An outstanding problem in algebraic number theory has been how to count the number of points on ‘hyperelliptic curves’ that have rational coordinates, which is the same as asking how many rational solutions does a hyperellptic equation have? The answer, it turns out, following Bhargava’s work, depends on the degree of the curve.

One can easily see that the number of rational solutions of a polynomial equation of degree 1, such as y = 9x + 4, is infinite: any rational value for x produces a rational value for y, and vice versa. Quadratics, such as, such as y2 = 2x2 + 5x – 3, have either no rational solutions or infinitely many. For curves of degree 1 and 2, there is an effective way of finding all the rational points. In 1983, Gerd Faltings, director of Max Planck Institute for Mathematics, Bonn, showed that for degree 5 and more there are only finitely many rational points. That left unresolved the cases of degree 3 – the elliptic curves – and of degree 4.

Finding rational points for elliptic curves is, however, not an easy matter. They can have zero, finitely many, or infinitely many rational solutions. When does a cubic equation have infinitely many solutions has been a central question in number theory since Pierre de Fermat in the 17th Century. In the recent past mathematicians have attempted to devise algorithms to decide whether a given elliptic curve has finitely many or infinite rational points but that route took them nowhere. They have only been able to guess how often these different possibilities arise.

But once you have found some rational points on an elliptic curve, it becomes possible to generate more by using the simple connecting-the-dots method. For example (see fig.), if you draw a line through two rational points, it usually intersects the elliptic at exactly one more point, which is again a rational point. But the opposite, namely given one rational point finding the two rational points that would generate it. This is what underlies the use of elliptic curves in cyber security.

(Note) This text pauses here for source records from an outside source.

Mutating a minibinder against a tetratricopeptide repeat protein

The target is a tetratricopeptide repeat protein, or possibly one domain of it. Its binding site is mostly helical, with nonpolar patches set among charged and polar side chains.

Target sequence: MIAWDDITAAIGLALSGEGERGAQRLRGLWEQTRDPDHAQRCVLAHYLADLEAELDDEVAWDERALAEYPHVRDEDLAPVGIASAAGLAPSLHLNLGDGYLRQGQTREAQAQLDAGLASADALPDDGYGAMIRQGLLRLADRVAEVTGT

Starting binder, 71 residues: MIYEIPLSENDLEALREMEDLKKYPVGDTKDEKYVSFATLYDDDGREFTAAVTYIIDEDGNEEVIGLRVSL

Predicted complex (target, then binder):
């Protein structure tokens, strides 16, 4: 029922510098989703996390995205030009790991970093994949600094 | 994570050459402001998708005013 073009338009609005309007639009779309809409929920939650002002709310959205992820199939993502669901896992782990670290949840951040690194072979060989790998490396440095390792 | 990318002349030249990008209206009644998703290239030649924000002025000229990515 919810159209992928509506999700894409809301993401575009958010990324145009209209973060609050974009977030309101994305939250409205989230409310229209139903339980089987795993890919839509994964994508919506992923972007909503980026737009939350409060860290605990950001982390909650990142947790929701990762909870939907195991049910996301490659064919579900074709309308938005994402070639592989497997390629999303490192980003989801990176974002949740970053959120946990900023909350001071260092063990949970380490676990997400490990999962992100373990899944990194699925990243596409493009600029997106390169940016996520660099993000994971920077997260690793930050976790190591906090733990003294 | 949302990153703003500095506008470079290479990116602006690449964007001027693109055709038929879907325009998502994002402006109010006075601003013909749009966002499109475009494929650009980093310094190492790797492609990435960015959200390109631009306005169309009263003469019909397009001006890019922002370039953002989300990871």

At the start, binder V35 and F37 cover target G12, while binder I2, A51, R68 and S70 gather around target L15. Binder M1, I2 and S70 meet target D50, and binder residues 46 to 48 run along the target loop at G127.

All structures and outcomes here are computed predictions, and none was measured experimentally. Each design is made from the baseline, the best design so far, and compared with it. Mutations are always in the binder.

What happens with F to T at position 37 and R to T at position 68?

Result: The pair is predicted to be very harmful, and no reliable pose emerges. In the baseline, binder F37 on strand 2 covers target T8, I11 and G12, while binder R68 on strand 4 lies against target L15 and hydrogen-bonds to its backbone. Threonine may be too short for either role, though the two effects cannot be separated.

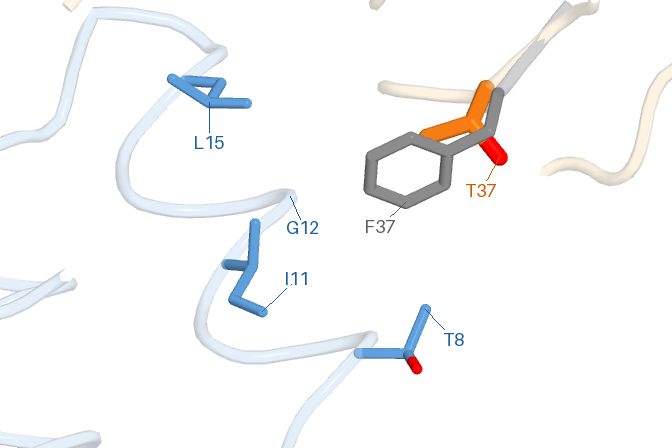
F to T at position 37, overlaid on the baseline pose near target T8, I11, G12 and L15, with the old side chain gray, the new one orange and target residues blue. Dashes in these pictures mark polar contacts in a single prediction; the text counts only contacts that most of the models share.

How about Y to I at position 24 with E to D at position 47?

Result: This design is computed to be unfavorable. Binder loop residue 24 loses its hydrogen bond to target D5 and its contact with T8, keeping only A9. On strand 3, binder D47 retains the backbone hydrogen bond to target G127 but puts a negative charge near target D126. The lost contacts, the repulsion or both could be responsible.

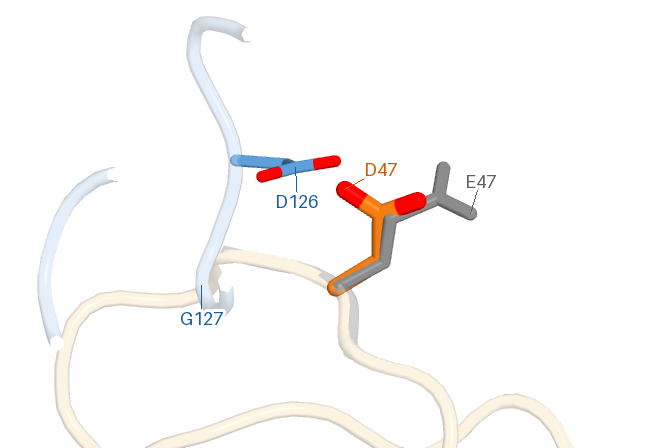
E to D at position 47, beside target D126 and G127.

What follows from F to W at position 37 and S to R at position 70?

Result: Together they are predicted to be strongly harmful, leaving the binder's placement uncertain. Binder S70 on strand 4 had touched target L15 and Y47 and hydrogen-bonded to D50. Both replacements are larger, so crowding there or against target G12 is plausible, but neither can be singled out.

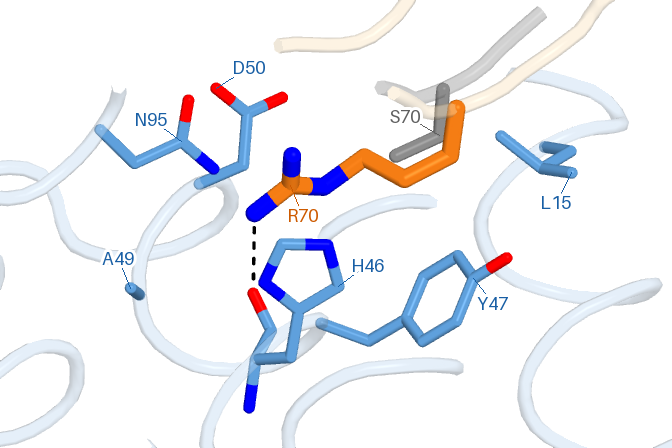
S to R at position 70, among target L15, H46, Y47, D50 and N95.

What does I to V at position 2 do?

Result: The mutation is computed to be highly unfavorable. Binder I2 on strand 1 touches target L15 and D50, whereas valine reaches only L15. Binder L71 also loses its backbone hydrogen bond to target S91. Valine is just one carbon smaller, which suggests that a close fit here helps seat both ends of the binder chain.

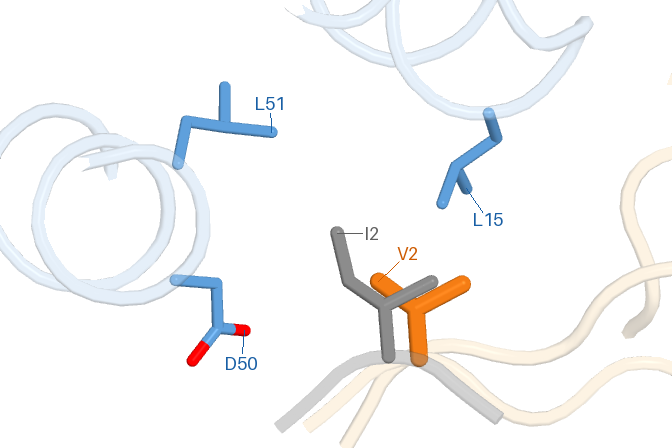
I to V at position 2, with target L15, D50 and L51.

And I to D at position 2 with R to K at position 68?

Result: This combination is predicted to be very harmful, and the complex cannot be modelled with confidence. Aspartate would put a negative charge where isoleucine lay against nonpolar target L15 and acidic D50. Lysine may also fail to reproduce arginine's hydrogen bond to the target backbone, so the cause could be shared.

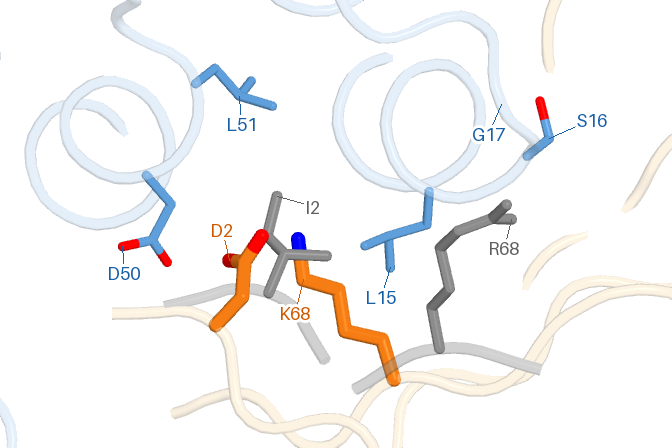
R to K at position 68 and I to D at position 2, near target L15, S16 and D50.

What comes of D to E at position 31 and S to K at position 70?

connecting the dots method

Connecting-the dots method: Given two rational points of an elliptic curve y2 = x3 + 2x + 3, the point at which the line through those points intersects the curve at one more point is guaranteed to be a rational point. This connect-the-dots procedure is a means to generate all of an elliptic curve’s rational points starting from a small finite number. (Credit: Quanta, illustration by Manjul Bhargava)

Curve’s rank

When the number of rational points of an elliptic curve is infinite, the smallest number of rational points that can generate essentially all the rational points is called the curve’s rank. When the infinite set of rational points can be generated essentially from just one point, the curve has rank 1, and so on. When the number of rational points is finite or none at all, the rank is 0.

In 1992 Armand Brumer showed that a 1965 conjecture made by Birch and Swinnerton-Dyer (BSD) implied that the average rank of the group of rational points of an elliptic curve defined over rational numbers is bounded. Later in 1979 Dorian Goldfeld conjectured that the bound is, in fact, is equal to ½. That is, in a statistical sense, half of all elliptic curves have rank 0 and half have rank 1. Previously, however, mathematicians did not even know that the average rank was finite (let alone ½).

The conjecture, of course, does not mean that curves of higher rank – 2, 3 and so on – do not exist, or even that there are only finitely many such. Indeed, computationally mathematicians have found such curves, the highest known rank till date is 28! But as the number of elliptic curves asymptotically becomes infinitely large, the curves with higher ranks approach a vanishingly small percentage of the whole.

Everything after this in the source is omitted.